Two more canoes went by...upside down.
Eighty percent of the rafts made it through without a hitch, twenty percent struggled through Humongous, some rafts flipped but no one appeared hurt. I asked my technical advisor Tim Noland how the guides liked the upper Ocoee, he said, "they enjoy it because it's new to them, it offers a challenge to the skills they acquired on the middle Ocoee."
Whether you're a rafter or spectator, both the upper and middle Ocoee River are exceptional white water runs. When you put in at the upper it's a gentle ride to the first set of rapids then the fun begins as you approach Mickey's Ledge.
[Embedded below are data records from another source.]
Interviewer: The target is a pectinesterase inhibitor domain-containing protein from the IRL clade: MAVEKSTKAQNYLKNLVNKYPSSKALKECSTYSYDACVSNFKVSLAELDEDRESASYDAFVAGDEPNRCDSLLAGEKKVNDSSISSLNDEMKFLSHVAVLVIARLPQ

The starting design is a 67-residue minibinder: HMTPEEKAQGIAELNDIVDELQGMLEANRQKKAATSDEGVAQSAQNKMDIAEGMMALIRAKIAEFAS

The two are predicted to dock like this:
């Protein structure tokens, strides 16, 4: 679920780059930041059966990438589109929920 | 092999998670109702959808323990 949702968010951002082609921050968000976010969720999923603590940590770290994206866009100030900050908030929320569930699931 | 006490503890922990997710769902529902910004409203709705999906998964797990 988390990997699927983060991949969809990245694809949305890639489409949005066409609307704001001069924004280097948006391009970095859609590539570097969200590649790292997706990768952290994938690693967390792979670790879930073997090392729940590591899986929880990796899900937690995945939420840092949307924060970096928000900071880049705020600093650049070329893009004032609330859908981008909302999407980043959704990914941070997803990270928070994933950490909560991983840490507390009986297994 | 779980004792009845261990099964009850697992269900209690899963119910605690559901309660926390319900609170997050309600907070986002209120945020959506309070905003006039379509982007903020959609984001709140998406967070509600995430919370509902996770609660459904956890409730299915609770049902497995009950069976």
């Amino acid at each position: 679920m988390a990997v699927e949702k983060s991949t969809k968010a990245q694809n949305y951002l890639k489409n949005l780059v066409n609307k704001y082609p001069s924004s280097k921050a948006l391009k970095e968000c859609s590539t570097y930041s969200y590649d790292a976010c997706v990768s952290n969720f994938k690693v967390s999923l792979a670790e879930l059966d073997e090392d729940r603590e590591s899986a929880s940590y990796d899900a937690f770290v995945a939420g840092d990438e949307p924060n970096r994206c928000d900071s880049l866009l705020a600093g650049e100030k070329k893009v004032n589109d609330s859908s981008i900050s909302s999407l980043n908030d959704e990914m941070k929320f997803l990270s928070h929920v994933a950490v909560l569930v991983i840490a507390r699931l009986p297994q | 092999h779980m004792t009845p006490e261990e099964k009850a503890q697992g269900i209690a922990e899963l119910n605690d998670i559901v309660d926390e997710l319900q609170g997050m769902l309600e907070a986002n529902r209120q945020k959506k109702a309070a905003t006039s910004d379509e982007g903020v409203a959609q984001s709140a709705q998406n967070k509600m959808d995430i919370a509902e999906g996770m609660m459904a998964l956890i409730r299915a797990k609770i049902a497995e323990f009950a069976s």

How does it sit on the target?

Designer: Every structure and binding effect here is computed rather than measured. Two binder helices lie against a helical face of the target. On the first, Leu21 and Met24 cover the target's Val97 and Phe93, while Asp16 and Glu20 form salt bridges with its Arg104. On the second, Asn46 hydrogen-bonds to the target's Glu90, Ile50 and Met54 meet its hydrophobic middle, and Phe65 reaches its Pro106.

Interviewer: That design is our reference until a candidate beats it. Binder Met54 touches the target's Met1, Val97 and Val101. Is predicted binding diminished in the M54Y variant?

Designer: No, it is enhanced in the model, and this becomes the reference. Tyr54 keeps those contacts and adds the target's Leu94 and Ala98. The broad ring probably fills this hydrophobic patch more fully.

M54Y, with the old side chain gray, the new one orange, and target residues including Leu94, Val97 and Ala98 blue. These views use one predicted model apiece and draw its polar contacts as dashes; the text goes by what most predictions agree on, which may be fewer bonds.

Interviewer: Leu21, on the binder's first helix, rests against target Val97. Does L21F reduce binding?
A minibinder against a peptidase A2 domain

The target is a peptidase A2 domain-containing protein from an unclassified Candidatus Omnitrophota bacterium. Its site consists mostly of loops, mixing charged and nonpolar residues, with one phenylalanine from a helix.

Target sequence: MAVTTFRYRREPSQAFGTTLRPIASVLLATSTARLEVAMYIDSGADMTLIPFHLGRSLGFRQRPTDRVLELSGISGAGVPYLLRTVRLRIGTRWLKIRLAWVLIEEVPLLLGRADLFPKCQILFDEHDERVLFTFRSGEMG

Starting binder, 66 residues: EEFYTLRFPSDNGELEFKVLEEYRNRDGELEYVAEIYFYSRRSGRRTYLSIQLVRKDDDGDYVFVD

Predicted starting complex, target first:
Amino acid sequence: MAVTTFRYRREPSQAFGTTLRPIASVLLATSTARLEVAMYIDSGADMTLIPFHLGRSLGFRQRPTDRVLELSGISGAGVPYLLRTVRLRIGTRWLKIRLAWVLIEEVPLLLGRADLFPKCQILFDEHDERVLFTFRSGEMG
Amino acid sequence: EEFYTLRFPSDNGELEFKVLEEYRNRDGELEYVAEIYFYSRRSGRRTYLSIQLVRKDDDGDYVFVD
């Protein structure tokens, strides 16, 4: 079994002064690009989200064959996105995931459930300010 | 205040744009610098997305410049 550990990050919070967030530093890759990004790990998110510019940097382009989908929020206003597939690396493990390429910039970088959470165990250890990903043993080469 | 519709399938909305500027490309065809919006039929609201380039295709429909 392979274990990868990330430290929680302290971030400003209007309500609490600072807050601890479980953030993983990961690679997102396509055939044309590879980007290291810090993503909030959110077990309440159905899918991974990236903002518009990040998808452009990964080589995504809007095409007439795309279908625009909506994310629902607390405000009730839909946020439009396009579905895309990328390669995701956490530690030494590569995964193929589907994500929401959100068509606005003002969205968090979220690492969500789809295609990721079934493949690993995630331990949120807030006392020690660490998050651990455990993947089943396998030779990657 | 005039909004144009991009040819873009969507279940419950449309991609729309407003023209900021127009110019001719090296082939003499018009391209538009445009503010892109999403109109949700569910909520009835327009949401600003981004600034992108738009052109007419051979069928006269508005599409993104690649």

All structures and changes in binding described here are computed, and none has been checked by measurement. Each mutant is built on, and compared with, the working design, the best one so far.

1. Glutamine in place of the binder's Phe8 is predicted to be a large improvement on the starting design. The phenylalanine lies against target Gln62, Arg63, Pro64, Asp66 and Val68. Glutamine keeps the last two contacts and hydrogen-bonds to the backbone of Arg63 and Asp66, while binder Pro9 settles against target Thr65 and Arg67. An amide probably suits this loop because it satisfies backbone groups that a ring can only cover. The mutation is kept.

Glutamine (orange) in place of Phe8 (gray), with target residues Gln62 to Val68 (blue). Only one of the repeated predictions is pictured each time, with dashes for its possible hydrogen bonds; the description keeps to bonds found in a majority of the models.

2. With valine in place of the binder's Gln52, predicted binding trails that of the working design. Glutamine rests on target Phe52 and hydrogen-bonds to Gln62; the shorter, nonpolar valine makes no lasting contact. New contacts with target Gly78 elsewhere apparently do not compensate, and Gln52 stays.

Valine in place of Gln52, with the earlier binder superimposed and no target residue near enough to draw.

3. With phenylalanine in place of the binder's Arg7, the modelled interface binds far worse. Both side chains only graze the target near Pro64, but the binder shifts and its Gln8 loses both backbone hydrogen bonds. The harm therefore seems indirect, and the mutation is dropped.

When you put in at the middle Ocoee, rafters are faced with a twenty foot wall of water rushing over a near prehistoric dam, pounding the rocks below with a deafening sound...waters from hell. Here, there are two completely different atmospheres that will change over a fifty foot distance. On a busy day, rafters line up at the top of a concrete ramp that descends down to the launch area. The crew and river guide lift their raft over their heads and march slowly toward the rivers edge. No one seems to speak during this part of the journey, it's a personal choice. The water pouring over the dam is intimidating as well as loud, rafters contemplate the worst, while fantasizing about the best. It's as though they were about to cast off into uncertain waters on an attempted invasion of a hostile water. Once the rafters reach the launch they place their raft on the ground, standing in pairs, their upper body jokes, while their knees knock. Over their shoulder and approximately 50 feet away white water pours over Ocoee Dam #2, with a velocity of 2,000 cubic feet per second. Now it's your turn to launch, everyone climbs in the raft, followed by the river guide and you're off into a set of rapids called "Grumpy's" a #4-rated rapid. "Grumpy's" is an immediate introduction to extreme white water rafting. After your raft has cleared this first set of rapids, the roar of laughter and cheers from the rafters become so intense, they might need a team of paramedics to hand out sedatives for the danger of too much excitement.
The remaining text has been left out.